Activity: Among the entries below, one line contains "# Engineering a" and another contains "Predicted starting complex, target". Transcribe those two lines and every line between them, exactly.

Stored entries
>>

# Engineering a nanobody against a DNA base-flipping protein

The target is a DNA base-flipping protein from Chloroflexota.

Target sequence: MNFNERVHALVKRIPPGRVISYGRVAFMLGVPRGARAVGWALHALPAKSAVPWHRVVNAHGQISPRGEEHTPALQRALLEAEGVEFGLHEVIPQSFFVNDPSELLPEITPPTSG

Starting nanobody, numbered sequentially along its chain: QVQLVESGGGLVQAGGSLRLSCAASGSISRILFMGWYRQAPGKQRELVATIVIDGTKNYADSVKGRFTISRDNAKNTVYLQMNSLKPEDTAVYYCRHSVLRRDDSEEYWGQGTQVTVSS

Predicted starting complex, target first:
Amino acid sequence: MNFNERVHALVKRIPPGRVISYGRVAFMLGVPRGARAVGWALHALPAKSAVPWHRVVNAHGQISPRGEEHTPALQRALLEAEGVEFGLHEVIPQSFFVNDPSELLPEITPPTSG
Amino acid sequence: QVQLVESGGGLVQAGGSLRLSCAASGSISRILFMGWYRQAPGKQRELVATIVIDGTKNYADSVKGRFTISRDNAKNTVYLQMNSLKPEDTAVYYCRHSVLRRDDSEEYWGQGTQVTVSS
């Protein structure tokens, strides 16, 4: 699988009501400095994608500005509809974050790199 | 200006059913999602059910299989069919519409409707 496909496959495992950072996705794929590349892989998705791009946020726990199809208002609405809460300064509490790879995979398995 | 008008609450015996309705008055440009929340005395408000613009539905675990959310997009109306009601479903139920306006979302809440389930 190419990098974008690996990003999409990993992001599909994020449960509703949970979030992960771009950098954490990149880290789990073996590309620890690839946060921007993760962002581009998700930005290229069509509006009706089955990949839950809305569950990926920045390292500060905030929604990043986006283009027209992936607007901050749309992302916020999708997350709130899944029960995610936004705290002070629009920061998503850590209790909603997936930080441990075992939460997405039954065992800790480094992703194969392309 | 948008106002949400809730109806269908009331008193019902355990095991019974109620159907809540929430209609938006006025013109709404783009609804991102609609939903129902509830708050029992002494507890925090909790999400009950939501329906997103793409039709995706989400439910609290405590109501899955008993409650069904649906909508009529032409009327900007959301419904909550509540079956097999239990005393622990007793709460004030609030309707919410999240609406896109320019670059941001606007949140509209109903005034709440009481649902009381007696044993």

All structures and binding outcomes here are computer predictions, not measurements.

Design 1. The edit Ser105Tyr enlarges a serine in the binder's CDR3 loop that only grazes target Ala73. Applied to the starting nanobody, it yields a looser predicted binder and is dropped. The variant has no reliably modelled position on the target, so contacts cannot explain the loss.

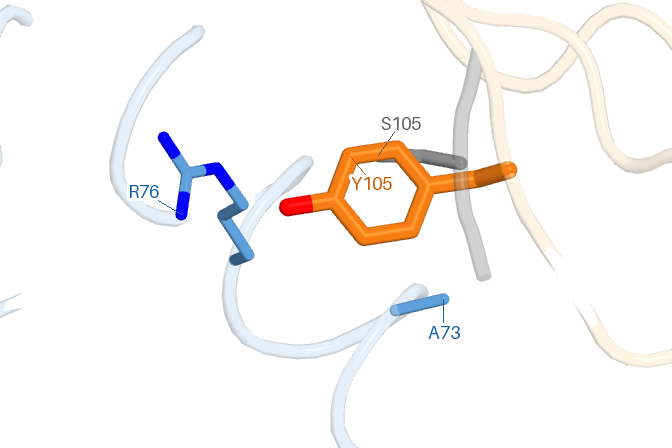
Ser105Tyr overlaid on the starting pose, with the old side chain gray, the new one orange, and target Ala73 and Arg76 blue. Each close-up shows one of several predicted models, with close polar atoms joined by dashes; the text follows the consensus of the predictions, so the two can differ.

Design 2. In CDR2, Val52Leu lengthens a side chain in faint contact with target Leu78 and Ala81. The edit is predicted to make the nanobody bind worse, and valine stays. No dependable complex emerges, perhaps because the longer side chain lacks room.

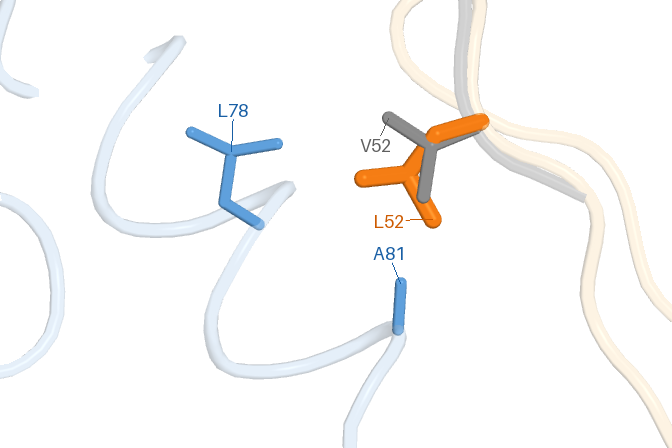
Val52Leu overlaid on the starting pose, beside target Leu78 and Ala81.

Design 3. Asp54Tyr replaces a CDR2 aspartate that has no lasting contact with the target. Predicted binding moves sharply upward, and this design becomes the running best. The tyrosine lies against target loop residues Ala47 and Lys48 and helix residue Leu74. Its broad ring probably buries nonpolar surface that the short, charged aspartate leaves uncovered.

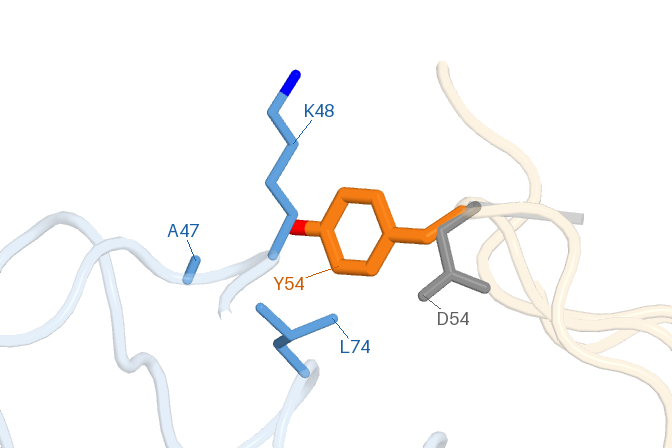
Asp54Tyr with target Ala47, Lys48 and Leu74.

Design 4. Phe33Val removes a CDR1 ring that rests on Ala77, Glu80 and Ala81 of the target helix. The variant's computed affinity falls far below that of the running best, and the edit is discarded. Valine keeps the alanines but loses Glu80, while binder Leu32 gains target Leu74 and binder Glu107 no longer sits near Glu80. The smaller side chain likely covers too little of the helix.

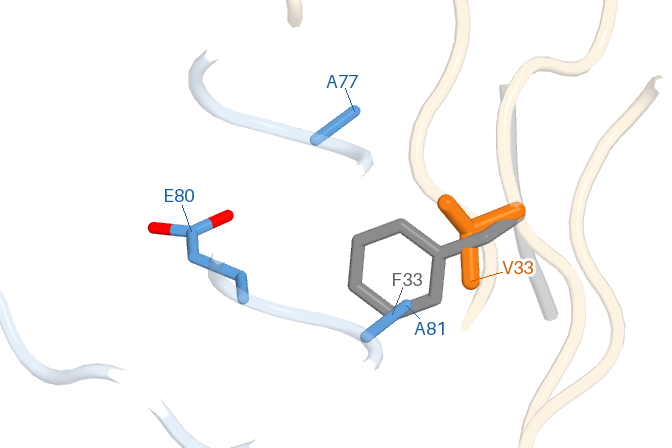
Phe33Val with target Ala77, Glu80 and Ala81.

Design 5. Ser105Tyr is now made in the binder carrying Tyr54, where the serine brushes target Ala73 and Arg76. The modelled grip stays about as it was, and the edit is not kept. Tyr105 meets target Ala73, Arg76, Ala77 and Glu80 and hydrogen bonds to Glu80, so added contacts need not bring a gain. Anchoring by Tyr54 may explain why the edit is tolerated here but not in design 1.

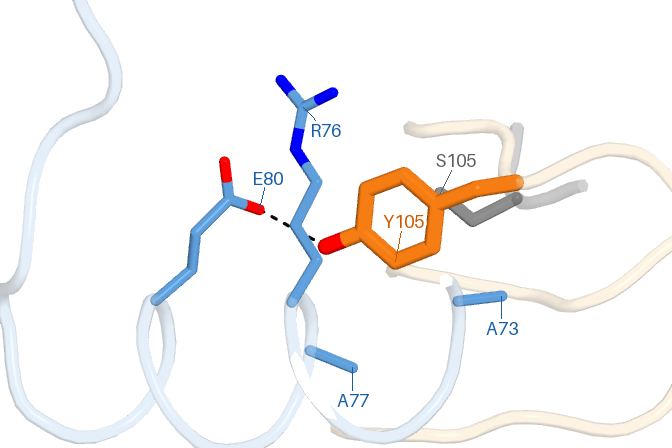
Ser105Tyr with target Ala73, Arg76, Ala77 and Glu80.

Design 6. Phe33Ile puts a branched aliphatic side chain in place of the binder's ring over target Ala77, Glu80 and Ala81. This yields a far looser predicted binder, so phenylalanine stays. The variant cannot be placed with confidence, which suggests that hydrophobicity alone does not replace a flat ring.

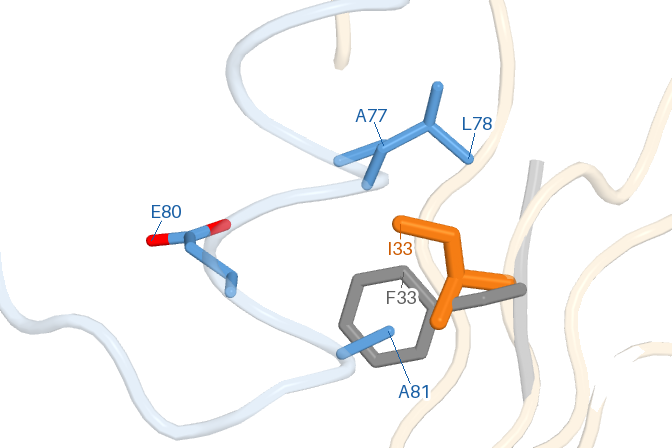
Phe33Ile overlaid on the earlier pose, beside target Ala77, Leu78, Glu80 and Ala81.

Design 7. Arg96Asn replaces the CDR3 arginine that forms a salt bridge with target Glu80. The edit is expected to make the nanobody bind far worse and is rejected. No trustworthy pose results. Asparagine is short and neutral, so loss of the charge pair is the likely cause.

<<
>>

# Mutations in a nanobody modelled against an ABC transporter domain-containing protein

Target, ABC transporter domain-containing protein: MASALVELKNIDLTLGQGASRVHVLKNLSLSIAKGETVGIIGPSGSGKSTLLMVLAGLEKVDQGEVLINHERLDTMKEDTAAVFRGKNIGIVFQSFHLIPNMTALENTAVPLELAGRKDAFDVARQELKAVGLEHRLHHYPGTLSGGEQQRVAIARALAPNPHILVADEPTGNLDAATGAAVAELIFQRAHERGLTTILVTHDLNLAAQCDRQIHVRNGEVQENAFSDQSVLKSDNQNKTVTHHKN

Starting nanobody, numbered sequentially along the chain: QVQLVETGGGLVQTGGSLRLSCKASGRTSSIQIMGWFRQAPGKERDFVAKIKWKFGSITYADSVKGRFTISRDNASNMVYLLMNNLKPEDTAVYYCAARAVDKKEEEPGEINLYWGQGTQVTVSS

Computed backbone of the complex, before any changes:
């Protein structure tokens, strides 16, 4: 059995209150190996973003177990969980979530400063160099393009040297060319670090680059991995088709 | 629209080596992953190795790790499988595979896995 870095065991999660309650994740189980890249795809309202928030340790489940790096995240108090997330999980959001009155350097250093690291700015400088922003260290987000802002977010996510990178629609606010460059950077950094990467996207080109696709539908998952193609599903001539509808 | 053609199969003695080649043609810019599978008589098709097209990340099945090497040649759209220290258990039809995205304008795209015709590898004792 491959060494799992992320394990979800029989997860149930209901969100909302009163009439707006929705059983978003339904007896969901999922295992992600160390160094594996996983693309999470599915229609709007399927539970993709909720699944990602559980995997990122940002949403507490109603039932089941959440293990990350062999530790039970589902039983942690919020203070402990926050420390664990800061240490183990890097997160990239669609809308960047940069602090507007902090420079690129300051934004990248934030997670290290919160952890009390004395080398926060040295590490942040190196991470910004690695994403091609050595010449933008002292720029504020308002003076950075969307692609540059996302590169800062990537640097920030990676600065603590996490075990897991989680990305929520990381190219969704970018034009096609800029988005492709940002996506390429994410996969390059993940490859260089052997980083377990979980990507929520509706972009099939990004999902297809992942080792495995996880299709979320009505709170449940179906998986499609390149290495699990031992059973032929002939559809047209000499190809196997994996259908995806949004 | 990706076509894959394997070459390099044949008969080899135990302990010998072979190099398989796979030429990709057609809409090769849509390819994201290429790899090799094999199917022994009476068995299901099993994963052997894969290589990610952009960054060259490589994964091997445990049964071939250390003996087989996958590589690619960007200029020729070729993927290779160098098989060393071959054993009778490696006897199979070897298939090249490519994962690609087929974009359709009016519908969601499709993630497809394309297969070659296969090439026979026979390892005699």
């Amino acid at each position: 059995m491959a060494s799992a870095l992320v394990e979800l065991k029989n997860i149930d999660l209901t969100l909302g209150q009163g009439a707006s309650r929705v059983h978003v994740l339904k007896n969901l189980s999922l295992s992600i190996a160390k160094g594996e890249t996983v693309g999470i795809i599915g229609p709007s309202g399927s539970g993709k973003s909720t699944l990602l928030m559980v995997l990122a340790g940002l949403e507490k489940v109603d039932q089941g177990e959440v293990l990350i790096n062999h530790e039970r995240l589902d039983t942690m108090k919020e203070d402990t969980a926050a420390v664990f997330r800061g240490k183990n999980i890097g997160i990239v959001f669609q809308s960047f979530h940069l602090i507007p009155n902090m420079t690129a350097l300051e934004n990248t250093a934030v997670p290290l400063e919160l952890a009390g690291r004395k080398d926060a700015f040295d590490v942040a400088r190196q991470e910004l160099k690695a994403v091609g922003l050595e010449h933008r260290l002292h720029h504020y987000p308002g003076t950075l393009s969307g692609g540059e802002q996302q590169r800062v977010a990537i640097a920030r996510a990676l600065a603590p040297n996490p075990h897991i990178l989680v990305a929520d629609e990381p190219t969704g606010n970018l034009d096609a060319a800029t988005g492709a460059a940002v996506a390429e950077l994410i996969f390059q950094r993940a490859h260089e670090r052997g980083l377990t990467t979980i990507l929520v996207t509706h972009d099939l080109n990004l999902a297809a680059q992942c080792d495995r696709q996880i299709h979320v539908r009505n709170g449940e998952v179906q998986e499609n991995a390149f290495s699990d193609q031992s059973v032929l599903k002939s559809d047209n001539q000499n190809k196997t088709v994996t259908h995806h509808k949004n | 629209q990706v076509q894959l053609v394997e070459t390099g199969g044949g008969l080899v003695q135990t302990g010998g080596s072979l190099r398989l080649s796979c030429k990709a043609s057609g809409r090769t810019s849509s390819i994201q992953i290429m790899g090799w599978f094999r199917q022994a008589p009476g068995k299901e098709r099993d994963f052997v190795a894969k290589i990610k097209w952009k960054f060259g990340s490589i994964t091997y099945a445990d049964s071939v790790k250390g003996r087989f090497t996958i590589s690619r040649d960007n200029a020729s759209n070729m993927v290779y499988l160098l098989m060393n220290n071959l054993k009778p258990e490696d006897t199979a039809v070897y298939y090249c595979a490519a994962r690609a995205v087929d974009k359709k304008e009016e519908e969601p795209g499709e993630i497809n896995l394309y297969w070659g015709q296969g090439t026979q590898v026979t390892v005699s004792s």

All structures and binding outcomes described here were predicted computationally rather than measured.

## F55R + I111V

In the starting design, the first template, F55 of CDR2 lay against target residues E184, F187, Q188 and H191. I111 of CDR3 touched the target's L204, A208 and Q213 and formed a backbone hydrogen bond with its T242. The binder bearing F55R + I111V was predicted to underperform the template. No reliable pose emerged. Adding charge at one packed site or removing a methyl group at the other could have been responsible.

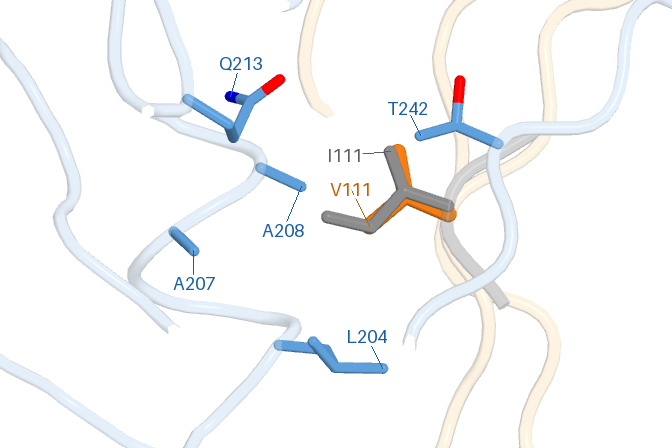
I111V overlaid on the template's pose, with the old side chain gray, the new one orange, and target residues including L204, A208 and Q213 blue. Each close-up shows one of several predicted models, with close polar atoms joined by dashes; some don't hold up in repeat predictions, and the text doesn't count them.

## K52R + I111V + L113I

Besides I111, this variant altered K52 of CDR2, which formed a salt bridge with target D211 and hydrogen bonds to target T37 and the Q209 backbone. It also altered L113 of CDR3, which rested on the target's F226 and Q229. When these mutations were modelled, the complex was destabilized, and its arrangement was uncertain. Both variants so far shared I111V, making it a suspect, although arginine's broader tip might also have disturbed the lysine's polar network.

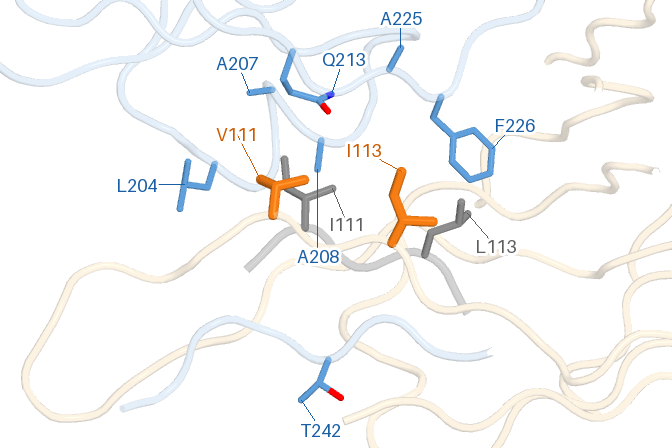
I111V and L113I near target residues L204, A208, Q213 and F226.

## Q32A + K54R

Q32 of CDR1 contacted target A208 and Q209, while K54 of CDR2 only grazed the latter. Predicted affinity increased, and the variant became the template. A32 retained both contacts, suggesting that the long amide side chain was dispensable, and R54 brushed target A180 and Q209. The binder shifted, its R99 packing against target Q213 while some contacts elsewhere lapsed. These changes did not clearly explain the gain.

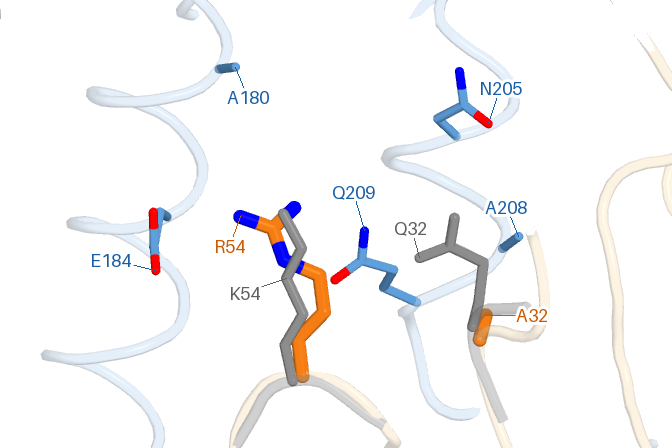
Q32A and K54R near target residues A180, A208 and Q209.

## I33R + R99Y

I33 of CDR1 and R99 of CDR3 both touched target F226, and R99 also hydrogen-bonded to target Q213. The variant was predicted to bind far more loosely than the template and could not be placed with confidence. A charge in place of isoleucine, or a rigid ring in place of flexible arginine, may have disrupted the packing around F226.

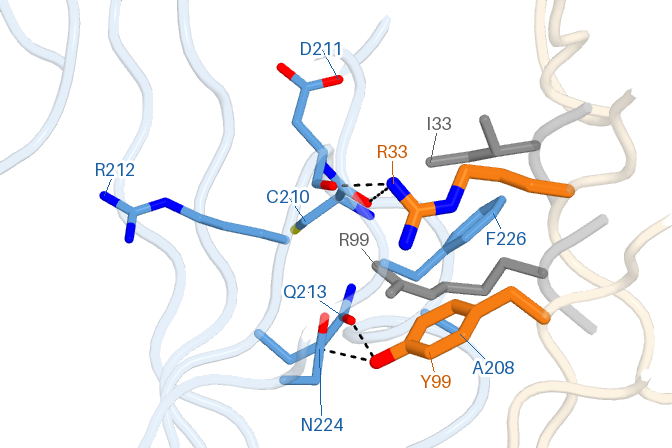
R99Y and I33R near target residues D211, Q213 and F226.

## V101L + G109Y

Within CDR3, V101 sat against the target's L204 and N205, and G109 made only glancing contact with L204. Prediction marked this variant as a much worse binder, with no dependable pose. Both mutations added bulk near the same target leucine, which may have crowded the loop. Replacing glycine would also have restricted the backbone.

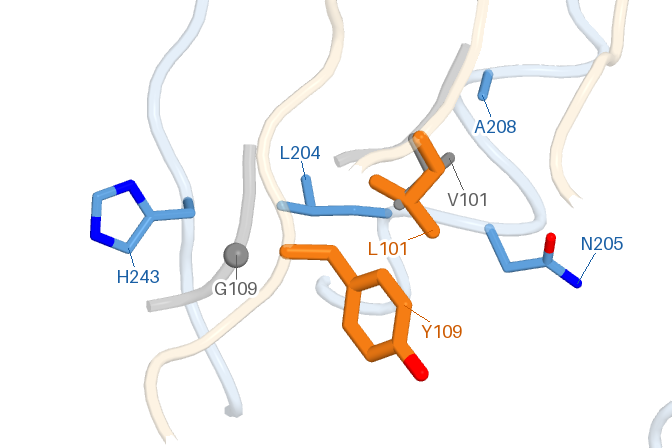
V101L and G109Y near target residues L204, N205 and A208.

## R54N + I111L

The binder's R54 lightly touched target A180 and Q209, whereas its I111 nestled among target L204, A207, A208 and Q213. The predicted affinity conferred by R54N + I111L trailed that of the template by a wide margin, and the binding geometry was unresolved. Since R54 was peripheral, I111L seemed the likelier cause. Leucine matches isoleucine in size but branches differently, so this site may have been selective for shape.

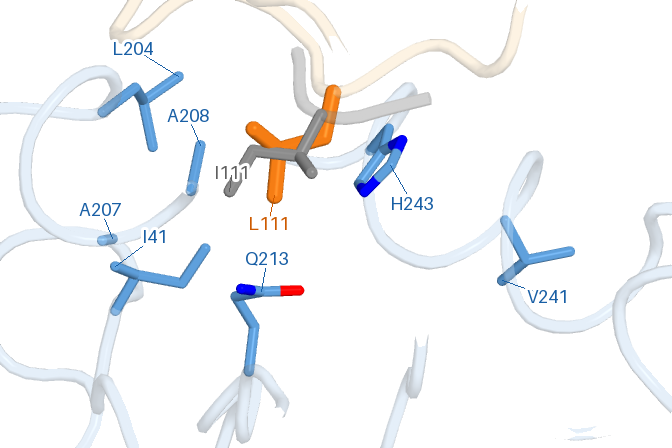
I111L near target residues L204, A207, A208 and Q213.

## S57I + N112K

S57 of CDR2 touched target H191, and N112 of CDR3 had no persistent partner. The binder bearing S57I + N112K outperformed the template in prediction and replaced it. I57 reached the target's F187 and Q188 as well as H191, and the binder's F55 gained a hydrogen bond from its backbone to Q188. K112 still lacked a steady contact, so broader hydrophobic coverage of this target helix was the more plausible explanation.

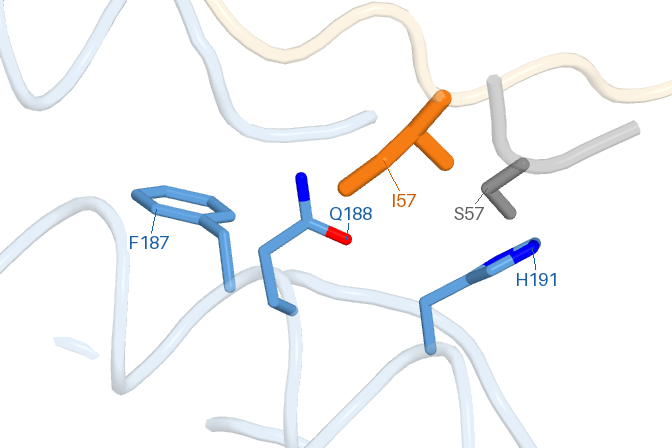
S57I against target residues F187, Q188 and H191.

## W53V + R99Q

<<

Exercise answer:
# Engineering a nanobody against a DNA base-flipping protein

The target is a DNA base-flipping protein from Chloroflexota.

Target sequence: MNFNERVHALVKRIPPGRVISYGRVAFMLGVPRGARAVGWALHALPAKSAVPWHRVVNAHGQISPRGEEHTPALQRALLEAEGVEFGLHEVIPQSFFVNDPSELLPEITPPTSG

Starting nanobody, numbered sequentially along its chain: QVQLVESGGGLVQAGGSLRLSCAASGSISRILFMGWYRQAPGKQRELVATIVIDGTKNYADSVKGRFTISRDNAKNTVYLQMNSLKPEDTAVYYCRHSVLRRDDSEEYWGQGTQVTVSS

Predicted starting complex, target first:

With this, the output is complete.